- **EXERCISE**:
Starting with the first line, output the data exactly, through to the last line.

Stored dataset items

_ _ _ _

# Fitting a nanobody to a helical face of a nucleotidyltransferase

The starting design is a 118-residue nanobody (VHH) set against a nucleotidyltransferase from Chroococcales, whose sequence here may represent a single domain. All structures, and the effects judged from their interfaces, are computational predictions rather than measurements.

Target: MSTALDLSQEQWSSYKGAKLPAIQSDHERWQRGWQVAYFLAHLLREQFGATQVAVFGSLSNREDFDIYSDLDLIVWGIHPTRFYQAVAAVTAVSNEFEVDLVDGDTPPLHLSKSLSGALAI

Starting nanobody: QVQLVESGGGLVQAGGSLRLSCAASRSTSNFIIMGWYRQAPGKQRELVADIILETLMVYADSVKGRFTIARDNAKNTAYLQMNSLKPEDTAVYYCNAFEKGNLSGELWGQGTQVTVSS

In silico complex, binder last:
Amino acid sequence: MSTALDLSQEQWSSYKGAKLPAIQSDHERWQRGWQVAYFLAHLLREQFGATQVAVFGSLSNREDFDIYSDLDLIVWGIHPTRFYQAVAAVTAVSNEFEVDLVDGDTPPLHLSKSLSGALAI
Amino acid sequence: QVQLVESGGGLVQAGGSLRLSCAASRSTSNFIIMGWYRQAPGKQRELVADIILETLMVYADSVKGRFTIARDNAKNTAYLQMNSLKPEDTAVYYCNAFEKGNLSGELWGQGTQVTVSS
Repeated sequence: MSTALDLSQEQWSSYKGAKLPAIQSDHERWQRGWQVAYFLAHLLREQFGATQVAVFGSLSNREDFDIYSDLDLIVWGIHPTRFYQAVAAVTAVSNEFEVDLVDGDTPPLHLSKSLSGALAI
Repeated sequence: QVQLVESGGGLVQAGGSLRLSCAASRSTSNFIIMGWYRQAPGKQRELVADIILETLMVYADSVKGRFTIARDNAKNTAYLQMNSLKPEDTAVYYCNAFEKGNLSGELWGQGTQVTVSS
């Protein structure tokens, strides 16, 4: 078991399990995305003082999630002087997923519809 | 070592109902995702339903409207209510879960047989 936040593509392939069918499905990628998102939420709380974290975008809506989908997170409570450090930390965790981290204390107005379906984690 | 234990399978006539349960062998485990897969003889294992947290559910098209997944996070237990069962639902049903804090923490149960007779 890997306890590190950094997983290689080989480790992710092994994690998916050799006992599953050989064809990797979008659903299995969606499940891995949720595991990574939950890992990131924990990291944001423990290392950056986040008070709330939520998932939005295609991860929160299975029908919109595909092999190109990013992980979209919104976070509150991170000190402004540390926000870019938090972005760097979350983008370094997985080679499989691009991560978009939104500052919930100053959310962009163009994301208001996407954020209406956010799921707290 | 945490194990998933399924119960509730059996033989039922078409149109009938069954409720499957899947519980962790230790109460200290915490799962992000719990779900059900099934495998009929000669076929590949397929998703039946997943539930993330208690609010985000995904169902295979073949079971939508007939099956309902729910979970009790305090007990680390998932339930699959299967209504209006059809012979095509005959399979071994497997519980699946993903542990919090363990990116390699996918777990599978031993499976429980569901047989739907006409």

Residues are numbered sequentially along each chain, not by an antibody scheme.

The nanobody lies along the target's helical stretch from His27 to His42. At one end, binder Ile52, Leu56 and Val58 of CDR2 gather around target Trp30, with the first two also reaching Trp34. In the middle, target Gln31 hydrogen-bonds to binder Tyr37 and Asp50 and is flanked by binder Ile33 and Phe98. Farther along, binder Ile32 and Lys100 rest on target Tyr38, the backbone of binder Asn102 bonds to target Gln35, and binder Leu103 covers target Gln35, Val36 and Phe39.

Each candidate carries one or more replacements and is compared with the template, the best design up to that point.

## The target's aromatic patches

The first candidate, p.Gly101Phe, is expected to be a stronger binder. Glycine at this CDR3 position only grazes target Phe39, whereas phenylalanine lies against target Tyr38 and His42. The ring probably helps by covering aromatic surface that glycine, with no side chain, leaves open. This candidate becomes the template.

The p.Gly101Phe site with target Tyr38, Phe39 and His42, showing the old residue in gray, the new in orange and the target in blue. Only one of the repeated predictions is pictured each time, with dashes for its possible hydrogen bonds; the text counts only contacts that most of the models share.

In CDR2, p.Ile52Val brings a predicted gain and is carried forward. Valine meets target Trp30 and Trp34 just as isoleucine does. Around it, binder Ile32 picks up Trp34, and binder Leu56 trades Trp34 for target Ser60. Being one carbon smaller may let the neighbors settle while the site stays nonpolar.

_ _ _ _

- **REPLY TO THE TASK**:
# Fitting a nanobody to a helical face of a nucleotidyltransferase

The starting design is a 118-residue nanobody (VHH) set against a nucleotidyltransferase from Chroococcales, whose sequence here may represent a single domain. All structures, and the effects judged from their interfaces, are computational predictions rather than measurements.

Target: MSTALDLSQEQWSSYKGAKLPAIQSDHERWQRGWQVAYFLAHLLREQFGATQVAVFGSLSNREDFDIYSDLDLIVWGIHPTRFYQAVAAVTAVSNEFEVDLVDGDTPPLHLSKSLSGALAI

Starting nanobody: QVQLVESGGGLVQAGGSLRLSCAASRSTSNFIIMGWYRQAPGKQRELVADIILETLMVYADSVKGRFTIARDNAKNTAYLQMNSLKPEDTAVYYCNAFEKGNLSGELWGQGTQVTVSS

In silico complex, binder last:
Amino acid sequence: MSTALDLSQEQWSSYKGAKLPAIQSDHERWQRGWQVAYFLAHLLREQFGATQVAVFGSLSNREDFDIYSDLDLIVWGIHPTRFYQAVAAVTAVSNEFEVDLVDGDTPPLHLSKSLSGALAI
Amino acid sequence: QVQLVESGGGLVQAGGSLRLSCAASRSTSNFIIMGWYRQAPGKQRELVADIILETLMVYADSVKGRFTIARDNAKNTAYLQMNSLKPEDTAVYYCNAFEKGNLSGELWGQGTQVTVSS
Repeated sequence: MSTALDLSQEQWSSYKGAKLPAIQSDHERWQRGWQVAYFLAHLLREQFGATQVAVFGSLSNREDFDIYSDLDLIVWGIHPTRFYQAVAAVTAVSNEFEVDLVDGDTPPLHLSKSLSGALAI
Repeated sequence: QVQLVESGGGLVQAGGSLRLSCAASRSTSNFIIMGWYRQAPGKQRELVADIILETLMVYADSVKGRFTIARDNAKNTAYLQMNSLKPEDTAVYYCNAFEKGNLSGELWGQGTQVTVSS
């Protein structure tokens, strides 16, 4: 078991399990995305003082999630002087997923519809 | 070592109902995702339903409207209510879960047989 936040593509392939069918499905990628998102939420709380974290975008809506989908997170409570450090930390965790981290204390107005379906984690 | 234990399978006539349960062998485990897969003889294992947290559910098209997944996070237990069962639902049903804090923490149960007779 890997306890590190950094997983290689080989480790992710092994994690998916050799006992599953050989064809990797979008659903299995969606499940891995949720595991990574939950890992990131924990990291944001423990290392950056986040008070709330939520998932939005295609991860929160299975029908919109595909092999190109990013992980979209919104976070509150991170000190402004540390926000870019938090972005760097979350983008370094997985080679499989691009991560978009939104500052919930100053959310962009163009994301208001996407954020209406956010799921707290 | 945490194990998933399924119960509730059996033989039922078409149109009938069954409720499957899947519980962790230790109460200290915490799962992000719990779900059900099934495998009929000669076929590949397929998703039946997943539930993330208690609010985000995904169902295979073949079971939508007939099956309902729910979970009790305090007990680390998932339930699959299967209504209006059809012979095509005959399979071994497997519980699946993903542990919090363990990116390699996918777990599978031993499976429980569901047989739907006409």

Residues are numbered sequentially along each chain, not by an antibody scheme.

The nanobody lies along the target's helical stretch from His27 to His42. At one end, binder Ile52, Leu56 and Val58 of CDR2 gather around target Trp30, with the first two also reaching Trp34. In the middle, target Gln31 hydrogen-bonds to binder Tyr37 and Asp50 and is flanked by binder Ile33 and Phe98. Farther along, binder Ile32 and Lys100 rest on target Tyr38, the backbone of binder Asn102 bonds to target Gln35, and binder Leu103 covers target Gln35, Val36 and Phe39.

Each candidate carries one or more replacements and is compared with the template, the best design up to that point.

## The target's aromatic patches

The first candidate, p.Gly101Phe, is expected to be a stronger binder. Glycine at this CDR3 position only grazes target Phe39, whereas phenylalanine lies against target Tyr38 and His42. The ring probably helps by covering aromatic surface that glycine, with no side chain, leaves open. This candidate becomes the template.

The p.Gly101Phe site with target Tyr38, Phe39 and His42, showing the old residue in gray, the new in orange and the target in blue. Only one of the repeated predictions is pictured each time, with dashes for its possible hydrogen bonds; the text counts only contacts that most of the models share.

In CDR2, p.Ile52Val brings a predicted gain and is carried forward. Valine meets target Trp30 and Trp34 just as isoleucine does. Around it, binder Ile32 picks up Trp34, and binder Leu56 trades Trp34 for target Ser60. Being one carbon smaller may let the neighbors settle while the site stays nonpolar.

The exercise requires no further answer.